The article mentions Ben Witherington and Rob Bell. "Each regards sources like the Mishnah and Rabbi Akiva as vital to understanding history's best-known Jew: Jesus."
"This," the essay states, "is seismic." Why? Because "for centuries, the discipline of Christian "Hebraics" consisted primarily of Christians cherry-picking Jewish texts to support the traditionally assumed contradiction between the Jews — whose alleged dry legalism contributed to their fumbling their ancient tribal covenant with God — and Jesus, who personally embodied God's new covenant of love. But today seminaries across the Christian spectrum teach, as Vanderbilt University New Testament scholar Amy-Jill Levine says, that "if you get the [Jewish] context wrong, you will certainly get Jesus wrong.""

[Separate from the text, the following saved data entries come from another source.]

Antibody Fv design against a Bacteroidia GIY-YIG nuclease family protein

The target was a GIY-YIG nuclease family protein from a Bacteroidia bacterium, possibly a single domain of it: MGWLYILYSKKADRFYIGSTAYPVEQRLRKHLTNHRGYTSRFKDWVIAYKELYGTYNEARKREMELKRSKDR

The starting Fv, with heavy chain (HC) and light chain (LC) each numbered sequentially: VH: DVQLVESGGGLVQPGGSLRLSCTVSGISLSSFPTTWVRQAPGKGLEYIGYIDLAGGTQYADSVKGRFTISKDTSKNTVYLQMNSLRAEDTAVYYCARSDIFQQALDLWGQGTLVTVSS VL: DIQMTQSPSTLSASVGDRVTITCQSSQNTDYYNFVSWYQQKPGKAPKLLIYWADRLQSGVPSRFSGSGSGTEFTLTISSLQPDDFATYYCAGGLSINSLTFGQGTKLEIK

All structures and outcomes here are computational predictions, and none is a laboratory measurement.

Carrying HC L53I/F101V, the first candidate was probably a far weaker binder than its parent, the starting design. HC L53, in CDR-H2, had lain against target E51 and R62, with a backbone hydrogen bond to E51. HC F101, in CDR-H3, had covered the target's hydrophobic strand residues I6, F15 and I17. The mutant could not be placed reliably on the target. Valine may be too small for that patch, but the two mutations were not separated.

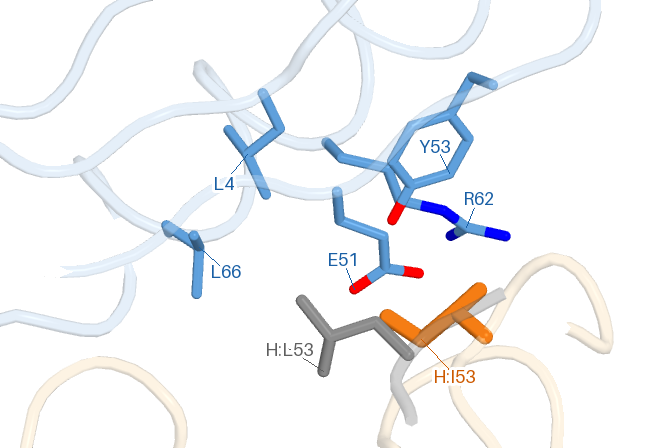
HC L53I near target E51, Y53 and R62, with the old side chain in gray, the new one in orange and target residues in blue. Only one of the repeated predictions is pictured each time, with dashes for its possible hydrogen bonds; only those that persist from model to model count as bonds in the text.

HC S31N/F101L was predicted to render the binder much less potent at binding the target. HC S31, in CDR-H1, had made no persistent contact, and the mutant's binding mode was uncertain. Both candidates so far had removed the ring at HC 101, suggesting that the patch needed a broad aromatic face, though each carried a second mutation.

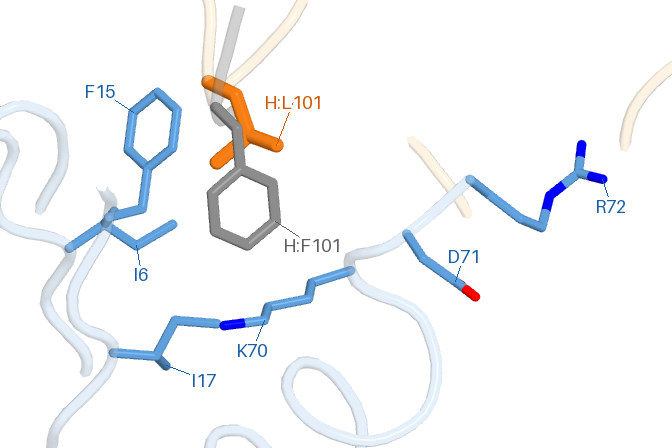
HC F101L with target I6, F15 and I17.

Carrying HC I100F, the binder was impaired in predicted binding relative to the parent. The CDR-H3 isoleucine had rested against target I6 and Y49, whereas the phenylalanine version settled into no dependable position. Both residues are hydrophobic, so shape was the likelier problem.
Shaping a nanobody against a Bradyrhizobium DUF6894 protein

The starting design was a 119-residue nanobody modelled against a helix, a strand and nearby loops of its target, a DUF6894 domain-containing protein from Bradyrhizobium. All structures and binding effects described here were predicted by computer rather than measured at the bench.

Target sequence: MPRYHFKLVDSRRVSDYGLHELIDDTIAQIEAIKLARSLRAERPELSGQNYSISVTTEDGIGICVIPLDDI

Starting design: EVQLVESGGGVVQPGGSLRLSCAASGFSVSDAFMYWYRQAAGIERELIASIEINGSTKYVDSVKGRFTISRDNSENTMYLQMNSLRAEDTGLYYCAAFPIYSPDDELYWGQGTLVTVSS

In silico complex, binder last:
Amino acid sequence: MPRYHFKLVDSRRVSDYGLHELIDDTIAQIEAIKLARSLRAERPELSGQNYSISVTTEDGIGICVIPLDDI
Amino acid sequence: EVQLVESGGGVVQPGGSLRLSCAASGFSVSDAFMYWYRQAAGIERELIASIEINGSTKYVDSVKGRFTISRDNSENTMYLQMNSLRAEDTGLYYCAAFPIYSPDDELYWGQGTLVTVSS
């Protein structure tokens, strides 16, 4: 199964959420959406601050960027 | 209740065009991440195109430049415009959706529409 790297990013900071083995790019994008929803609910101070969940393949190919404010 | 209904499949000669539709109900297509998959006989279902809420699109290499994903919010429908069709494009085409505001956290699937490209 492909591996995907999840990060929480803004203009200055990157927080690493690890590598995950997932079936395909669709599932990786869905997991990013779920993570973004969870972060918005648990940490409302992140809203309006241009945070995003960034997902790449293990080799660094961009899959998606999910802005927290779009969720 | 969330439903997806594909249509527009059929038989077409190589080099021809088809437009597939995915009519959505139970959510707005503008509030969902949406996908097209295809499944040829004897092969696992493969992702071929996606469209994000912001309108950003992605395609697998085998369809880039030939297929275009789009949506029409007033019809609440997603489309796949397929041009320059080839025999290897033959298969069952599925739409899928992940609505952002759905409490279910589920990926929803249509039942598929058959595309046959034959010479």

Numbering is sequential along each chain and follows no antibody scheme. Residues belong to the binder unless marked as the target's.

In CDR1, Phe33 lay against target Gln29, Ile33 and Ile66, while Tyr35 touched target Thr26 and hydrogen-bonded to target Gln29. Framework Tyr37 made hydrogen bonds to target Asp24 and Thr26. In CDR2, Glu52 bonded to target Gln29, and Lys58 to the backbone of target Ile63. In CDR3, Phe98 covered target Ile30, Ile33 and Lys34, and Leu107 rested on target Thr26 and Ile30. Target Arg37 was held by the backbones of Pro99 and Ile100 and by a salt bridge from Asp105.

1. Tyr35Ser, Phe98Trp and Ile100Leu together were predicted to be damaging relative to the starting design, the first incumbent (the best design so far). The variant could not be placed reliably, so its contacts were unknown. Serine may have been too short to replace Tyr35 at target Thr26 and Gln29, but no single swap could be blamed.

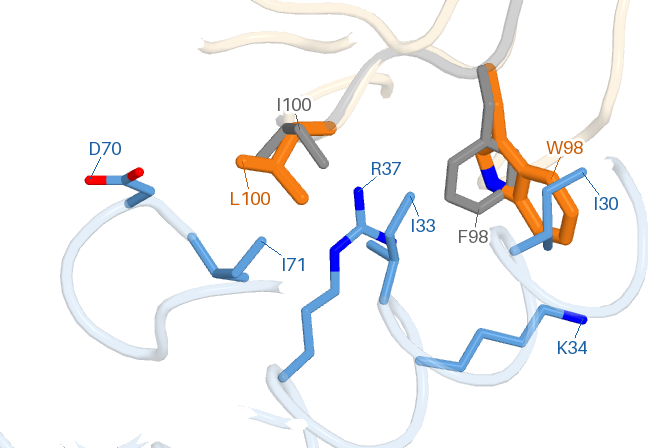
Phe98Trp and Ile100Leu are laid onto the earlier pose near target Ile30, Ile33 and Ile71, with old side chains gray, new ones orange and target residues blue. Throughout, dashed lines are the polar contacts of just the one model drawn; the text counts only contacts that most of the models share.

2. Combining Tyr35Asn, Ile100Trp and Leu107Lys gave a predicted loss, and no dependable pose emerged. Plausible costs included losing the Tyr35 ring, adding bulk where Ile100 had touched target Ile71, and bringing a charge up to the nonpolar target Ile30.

Having read Levine's book The Misunderstood Jew: The Church and the Scandal of the Jewish Jesus, and reading Witherington's socio-rhetorical biblical commentaries, I'm excited about this direction in Jesus studies. I resonate with Bell, who says re. this approach, "Once in, you're in deep. You're hooked. 'Cause you can't ever read it [the Gospel stories] the same way again."
( Note: Witherington writes sympathetically and critically about Bell's Jesus re-Judaizing here.)